War Medal of Military Virtue
In 1880 Carol I of Romania, the first ruler of the Hohenzollern-Sigmaringen dynasty, instituted a new Medal of Military Virtue. This one was given for bravery only during wartime. Soldiers who had earned the medal during wartime were able to trade in their old medal for a new wartime version, the War Medal of Military Virtue (Medalia Virtutea Militara de Razboi).
Read more about this topic: Military Virtue Medal
Famous quotes containing the words war, military and/or virtue:
“I have never believed that war settled anything satisfactorily, but I am not entirely sure that some times there are certain situations in the world such as we have in actuality when a country is worse off when it does not go to war for its principles than if it went to war.”
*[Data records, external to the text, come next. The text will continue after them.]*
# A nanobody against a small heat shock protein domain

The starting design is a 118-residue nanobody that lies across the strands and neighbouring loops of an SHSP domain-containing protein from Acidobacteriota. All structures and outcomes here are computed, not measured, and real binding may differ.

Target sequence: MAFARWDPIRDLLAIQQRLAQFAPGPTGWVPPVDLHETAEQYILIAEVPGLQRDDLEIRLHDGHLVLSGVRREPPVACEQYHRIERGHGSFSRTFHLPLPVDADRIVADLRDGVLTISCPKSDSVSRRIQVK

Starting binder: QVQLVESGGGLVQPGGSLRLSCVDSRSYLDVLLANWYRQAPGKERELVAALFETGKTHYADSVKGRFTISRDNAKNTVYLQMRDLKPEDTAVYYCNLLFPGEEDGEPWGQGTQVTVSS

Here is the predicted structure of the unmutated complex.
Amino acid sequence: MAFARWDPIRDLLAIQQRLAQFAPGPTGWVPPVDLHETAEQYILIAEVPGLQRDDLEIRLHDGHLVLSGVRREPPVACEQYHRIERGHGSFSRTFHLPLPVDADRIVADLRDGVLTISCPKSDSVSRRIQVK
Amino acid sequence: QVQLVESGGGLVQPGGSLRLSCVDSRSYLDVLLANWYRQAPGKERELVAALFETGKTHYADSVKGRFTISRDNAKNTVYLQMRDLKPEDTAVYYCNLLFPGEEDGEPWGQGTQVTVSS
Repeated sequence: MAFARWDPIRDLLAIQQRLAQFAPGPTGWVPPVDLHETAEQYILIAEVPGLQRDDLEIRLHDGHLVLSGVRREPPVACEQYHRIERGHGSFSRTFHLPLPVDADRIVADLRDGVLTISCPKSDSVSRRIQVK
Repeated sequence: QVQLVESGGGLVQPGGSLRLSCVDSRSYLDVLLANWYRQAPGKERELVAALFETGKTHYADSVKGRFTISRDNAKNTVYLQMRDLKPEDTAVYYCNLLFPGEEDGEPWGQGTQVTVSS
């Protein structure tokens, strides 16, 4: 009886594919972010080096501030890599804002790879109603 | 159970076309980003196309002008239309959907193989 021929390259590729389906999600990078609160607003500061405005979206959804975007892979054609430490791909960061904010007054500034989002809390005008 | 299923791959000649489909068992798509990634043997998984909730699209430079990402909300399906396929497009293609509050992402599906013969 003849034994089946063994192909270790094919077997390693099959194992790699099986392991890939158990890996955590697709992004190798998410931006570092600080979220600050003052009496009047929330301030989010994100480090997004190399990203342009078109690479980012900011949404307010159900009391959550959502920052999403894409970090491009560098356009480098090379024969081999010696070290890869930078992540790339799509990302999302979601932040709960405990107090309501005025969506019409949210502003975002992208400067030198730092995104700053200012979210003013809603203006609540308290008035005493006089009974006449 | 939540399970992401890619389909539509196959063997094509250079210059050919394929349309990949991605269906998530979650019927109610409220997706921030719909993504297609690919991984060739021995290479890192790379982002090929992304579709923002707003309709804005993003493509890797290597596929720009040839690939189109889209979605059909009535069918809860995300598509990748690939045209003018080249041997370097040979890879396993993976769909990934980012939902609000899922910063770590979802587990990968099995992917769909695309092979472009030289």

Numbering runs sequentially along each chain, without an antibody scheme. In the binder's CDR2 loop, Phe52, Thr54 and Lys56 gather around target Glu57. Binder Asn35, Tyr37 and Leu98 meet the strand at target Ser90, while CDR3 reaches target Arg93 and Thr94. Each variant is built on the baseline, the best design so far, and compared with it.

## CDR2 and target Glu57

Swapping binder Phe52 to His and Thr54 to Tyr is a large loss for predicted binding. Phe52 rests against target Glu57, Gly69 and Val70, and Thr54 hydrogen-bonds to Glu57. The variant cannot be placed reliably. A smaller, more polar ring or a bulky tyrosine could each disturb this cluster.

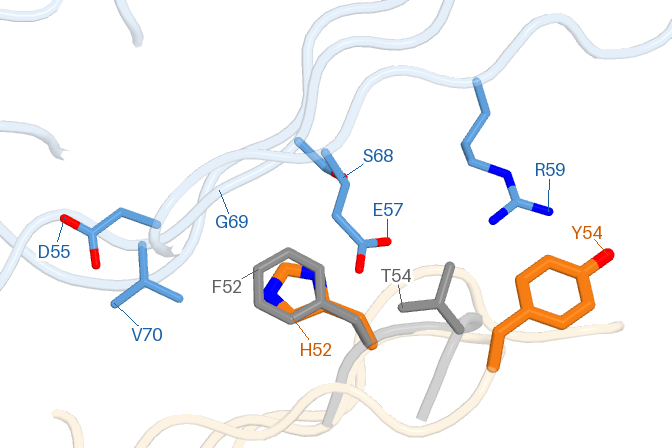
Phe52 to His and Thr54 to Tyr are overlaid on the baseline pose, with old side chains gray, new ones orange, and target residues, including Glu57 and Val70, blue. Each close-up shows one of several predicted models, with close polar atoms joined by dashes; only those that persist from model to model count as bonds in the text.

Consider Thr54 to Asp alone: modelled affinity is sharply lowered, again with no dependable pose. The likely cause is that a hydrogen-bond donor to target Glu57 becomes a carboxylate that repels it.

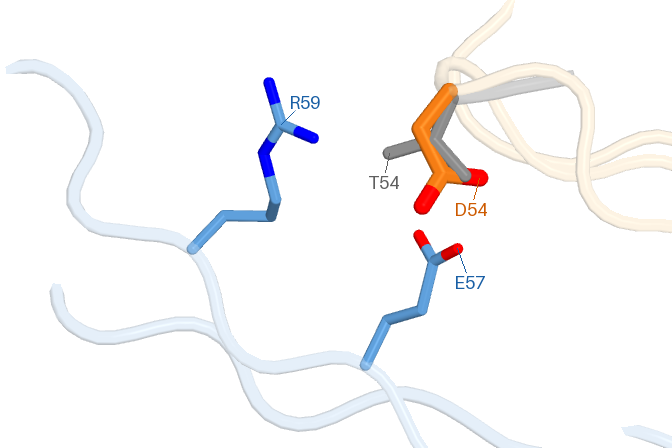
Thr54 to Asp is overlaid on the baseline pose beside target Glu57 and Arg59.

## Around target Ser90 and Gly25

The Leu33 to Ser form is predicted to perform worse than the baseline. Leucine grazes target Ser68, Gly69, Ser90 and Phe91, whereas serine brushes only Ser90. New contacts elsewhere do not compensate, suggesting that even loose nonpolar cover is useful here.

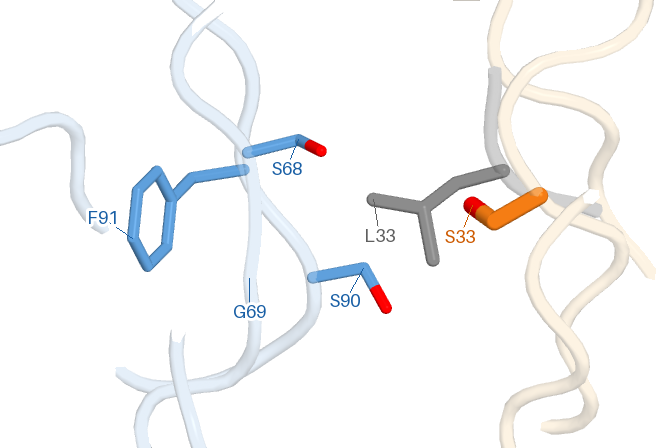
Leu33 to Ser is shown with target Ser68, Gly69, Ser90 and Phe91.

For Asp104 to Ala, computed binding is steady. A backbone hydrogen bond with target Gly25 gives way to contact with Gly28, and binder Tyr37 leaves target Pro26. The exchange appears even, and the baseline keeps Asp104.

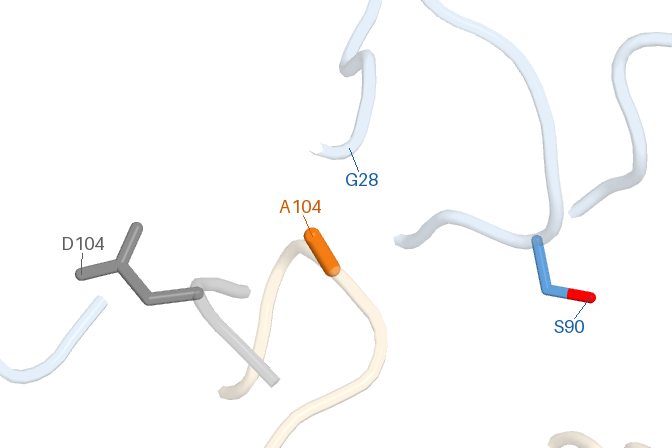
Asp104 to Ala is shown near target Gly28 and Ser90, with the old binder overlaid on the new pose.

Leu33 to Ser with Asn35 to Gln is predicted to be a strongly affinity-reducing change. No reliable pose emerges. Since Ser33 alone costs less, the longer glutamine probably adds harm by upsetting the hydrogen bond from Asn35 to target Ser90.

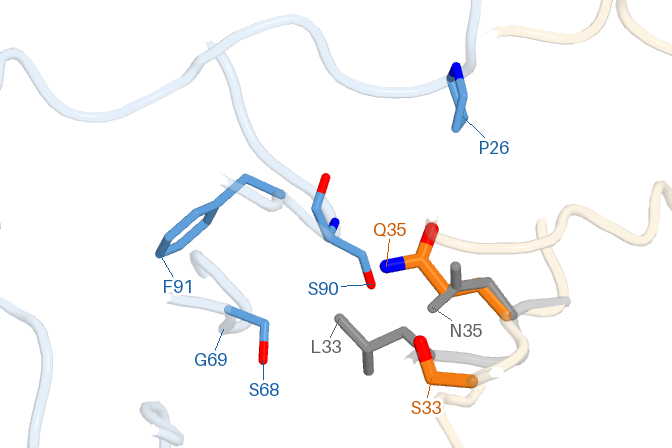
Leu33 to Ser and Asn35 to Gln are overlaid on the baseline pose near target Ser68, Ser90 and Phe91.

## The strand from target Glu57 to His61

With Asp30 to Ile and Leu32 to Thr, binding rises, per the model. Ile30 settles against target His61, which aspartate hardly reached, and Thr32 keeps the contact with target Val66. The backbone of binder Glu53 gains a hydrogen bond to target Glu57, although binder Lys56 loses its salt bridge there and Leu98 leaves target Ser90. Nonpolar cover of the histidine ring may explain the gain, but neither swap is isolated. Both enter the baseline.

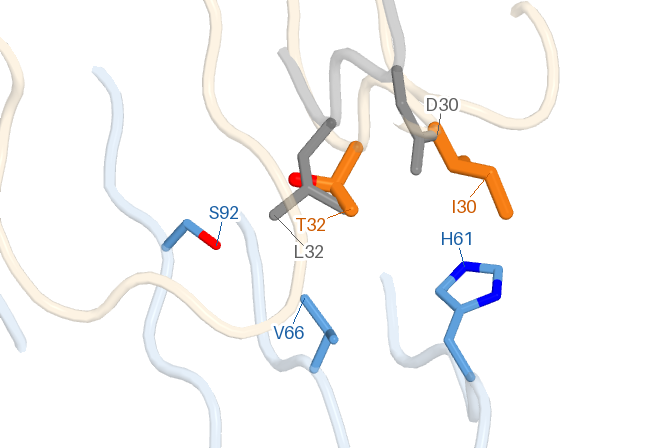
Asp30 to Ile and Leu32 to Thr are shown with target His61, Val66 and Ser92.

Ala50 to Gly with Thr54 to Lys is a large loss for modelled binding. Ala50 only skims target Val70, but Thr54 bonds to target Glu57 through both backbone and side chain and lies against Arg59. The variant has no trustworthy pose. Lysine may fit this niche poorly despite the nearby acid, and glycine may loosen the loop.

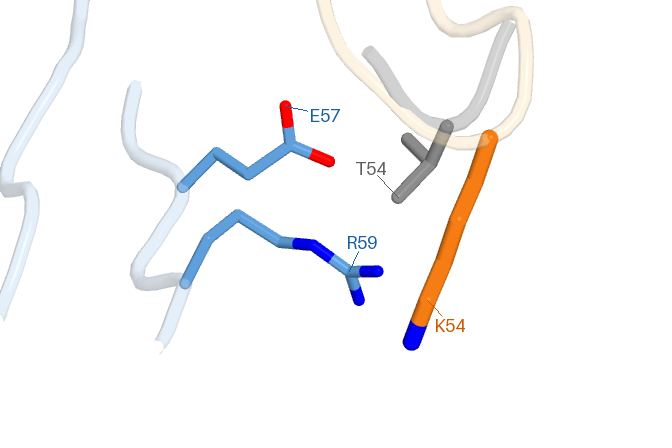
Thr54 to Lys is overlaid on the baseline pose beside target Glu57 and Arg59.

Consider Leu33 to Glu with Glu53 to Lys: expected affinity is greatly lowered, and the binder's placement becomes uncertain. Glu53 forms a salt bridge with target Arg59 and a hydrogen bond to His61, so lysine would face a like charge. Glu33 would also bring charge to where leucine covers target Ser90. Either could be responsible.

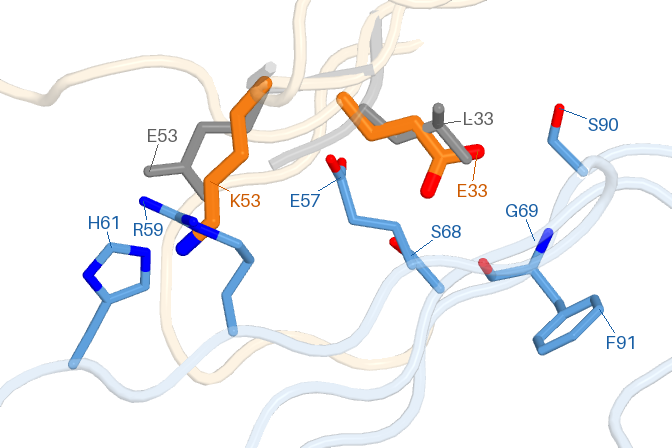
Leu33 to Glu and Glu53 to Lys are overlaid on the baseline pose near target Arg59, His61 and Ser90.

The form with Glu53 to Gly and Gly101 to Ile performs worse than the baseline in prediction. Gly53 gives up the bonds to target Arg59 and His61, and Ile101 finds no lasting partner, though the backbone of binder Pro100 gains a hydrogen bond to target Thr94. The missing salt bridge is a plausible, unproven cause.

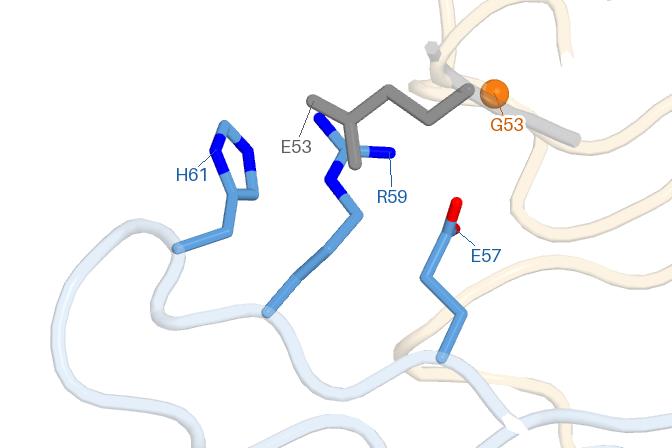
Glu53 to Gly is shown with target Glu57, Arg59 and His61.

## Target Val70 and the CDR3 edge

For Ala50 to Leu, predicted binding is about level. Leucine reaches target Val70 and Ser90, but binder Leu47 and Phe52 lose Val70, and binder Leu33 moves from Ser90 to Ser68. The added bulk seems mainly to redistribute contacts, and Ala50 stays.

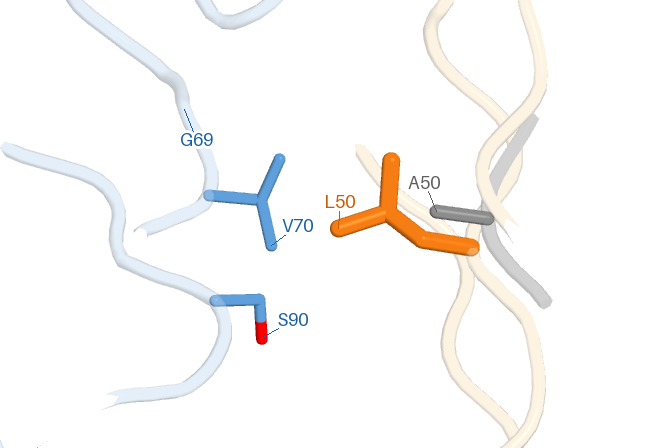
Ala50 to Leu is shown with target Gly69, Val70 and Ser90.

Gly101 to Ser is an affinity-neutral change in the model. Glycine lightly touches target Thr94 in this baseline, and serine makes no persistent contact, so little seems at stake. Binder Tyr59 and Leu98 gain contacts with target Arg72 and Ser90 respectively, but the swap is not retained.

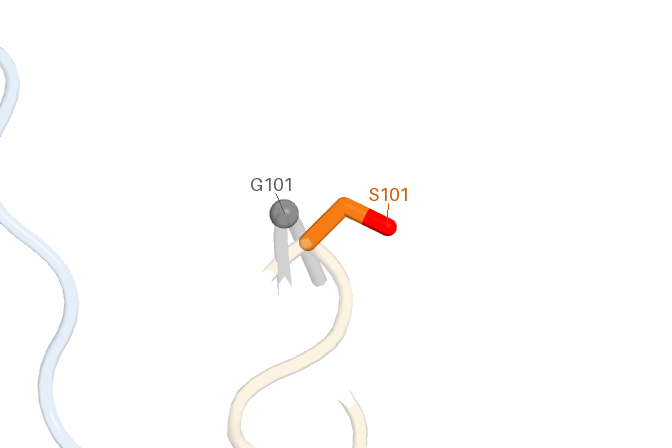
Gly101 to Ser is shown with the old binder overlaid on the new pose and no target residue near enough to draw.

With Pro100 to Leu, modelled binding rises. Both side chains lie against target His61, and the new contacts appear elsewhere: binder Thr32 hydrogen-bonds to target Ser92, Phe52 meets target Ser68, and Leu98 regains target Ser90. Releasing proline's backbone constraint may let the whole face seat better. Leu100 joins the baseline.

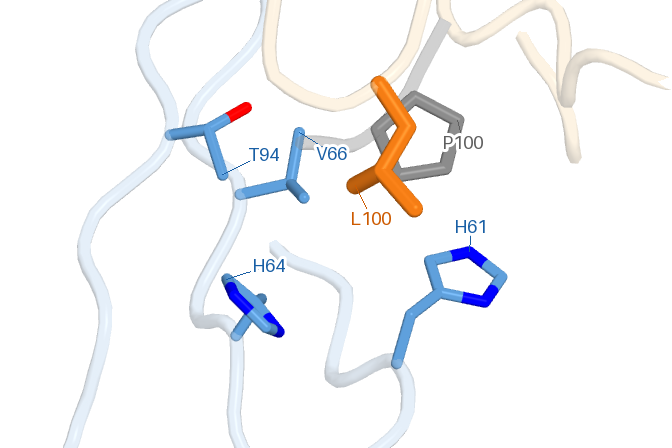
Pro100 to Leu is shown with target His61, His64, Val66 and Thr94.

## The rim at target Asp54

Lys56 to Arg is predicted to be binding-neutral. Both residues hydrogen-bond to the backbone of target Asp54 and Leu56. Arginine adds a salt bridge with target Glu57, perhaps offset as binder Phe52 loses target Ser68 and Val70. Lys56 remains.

—Eleanor Roosevelt (18841962)
“The schoolmaster is abroad! And I trust to him armed with his primer against the soldier in full military array.”
—Jeremy Bentham (17481832)
“Men are to be guided only by their self-interests. Good government is a good balancing of these; and, except a keen eye and appetite for self-interest, requires no virtue in any quarter. To both parties it is emphatically a machine: to the discontented, a taxing- machine; to the contented, a machine for securing property. Its duties and its faults are not those of a father, but of an active parish-constable.”